Defining Prosperity Down
By Paul Krugman
NY Times Op-Ed
August 2, 2010…Not long ago, anyone predicting that one in six American workers would soon be unemployed or underemployed, and that the average unemployed worker would have been jobless for 35 weeks, would have been dismissed as outlandishly pessimistic — in part because if anything like that happened, policy makers would surely be pulling out all the stops on behalf of job creation.

But now it has happened, and what do we see?

First, we see Congress sitting on its hands, with Republicans and conservative Democrats refusing to spend anything to create jobs, and unwilling even to mitigate the suffering of the jobless…

–SNIP–

…the fearmongers are unmoved: fighting deficits, they insist, must take priority over everything else — everything else, that is, except tax cuts for the rich, which must be extended, no matter how much red ink they create.
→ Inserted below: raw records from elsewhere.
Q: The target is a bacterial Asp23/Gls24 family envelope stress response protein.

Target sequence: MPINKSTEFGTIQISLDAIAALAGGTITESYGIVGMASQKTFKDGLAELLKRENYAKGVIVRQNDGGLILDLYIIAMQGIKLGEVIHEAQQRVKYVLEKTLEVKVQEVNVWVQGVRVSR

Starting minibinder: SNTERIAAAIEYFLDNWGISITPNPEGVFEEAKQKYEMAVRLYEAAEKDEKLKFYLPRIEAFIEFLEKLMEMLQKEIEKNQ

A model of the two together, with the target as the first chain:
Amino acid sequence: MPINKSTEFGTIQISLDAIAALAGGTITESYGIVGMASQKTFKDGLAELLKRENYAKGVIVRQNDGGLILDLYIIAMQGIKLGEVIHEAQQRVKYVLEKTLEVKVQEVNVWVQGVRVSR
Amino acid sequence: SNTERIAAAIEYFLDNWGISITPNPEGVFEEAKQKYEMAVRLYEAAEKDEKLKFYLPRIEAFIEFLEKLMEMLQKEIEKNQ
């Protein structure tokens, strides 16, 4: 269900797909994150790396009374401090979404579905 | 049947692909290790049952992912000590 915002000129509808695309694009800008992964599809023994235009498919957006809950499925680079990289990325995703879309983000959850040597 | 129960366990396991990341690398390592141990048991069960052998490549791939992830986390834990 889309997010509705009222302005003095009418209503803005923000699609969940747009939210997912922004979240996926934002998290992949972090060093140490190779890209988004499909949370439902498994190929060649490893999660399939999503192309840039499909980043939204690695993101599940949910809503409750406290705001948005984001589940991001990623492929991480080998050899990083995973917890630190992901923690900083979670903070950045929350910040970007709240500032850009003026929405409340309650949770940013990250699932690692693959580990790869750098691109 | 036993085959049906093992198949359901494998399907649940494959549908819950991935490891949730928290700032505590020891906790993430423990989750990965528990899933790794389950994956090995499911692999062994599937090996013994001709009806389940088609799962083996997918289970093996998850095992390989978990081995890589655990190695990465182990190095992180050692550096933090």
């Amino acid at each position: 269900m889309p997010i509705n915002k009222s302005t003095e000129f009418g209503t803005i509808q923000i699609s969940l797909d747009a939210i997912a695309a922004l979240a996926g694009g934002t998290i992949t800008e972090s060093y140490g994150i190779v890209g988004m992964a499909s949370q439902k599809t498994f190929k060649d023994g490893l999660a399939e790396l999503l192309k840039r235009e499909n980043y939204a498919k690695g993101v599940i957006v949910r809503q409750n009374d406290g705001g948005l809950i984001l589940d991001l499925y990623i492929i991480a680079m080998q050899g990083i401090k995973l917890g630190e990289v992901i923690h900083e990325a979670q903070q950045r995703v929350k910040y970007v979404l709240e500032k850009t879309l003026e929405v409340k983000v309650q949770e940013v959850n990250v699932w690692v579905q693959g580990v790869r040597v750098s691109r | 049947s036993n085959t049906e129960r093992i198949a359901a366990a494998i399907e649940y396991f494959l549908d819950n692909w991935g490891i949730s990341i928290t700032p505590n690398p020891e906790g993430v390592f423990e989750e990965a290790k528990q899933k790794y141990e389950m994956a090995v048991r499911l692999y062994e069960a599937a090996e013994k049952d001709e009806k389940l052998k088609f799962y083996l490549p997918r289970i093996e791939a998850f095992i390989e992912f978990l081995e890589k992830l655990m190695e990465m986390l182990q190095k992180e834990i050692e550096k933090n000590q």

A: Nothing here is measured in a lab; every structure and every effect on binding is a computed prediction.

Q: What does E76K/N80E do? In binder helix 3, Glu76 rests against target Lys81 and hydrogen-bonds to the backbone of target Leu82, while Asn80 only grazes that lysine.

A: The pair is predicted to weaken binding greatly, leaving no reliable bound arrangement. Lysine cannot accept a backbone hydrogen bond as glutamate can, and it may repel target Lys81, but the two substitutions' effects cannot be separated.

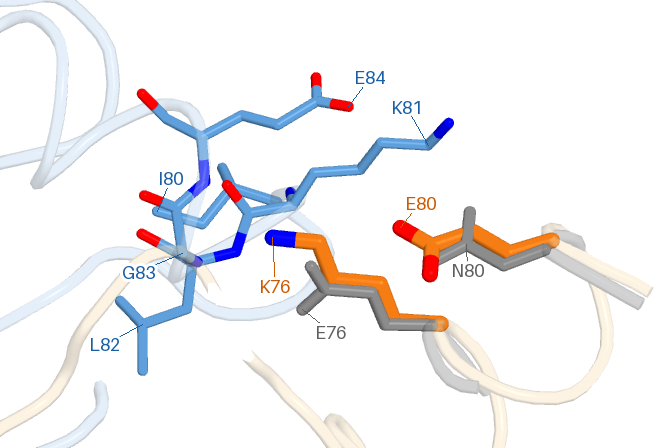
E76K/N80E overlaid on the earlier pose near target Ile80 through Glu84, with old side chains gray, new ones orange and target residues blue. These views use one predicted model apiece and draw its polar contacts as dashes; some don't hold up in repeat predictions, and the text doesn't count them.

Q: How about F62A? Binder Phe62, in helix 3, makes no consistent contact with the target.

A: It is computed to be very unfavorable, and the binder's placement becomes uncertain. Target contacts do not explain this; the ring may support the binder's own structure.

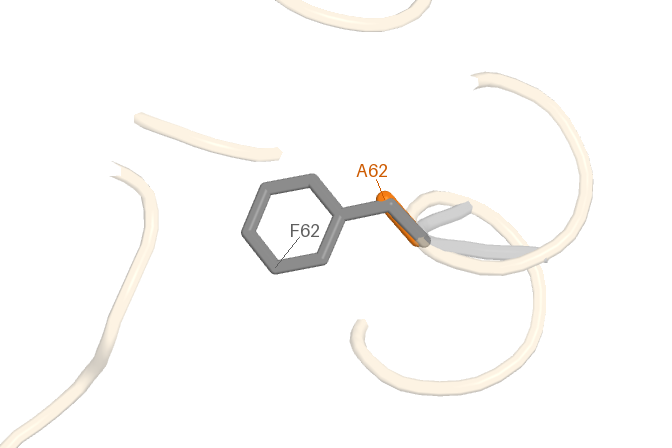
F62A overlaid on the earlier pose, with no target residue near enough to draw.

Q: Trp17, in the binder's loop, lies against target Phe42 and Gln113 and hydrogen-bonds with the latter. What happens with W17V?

The point is that a large part of Congress — large enough to block any action on jobs — cares a lot about taxes on the richest 1 percent of the population, but very little about the plight of Americans who can’t find work…

On The Horizon…

To which Yves Smith tells us these Bush tax cut myths, upon which Krugman’s railing this Monday morning, as well, are exactly that: “[http://www.nakedcapitalism.com/...
Debunking Bush Tax Cut Myths]”

On the immediate horizon…unemployment more likely than not moving higher as the year progresses, not lower;  the disparity between the haves and the have-nots growing greater than at any time since they started measuring this metric (including just prior to the Great Depression); housing prices dropping, still; our leading (and only significant) consumer advocate being thrown under the bus (while many are still in denial of this truth); small business–the leading driver of employment on Main Street–being ignored; and tax cuts for the rich more than likely being extended? (Do you really think anything other than that will be the end result?)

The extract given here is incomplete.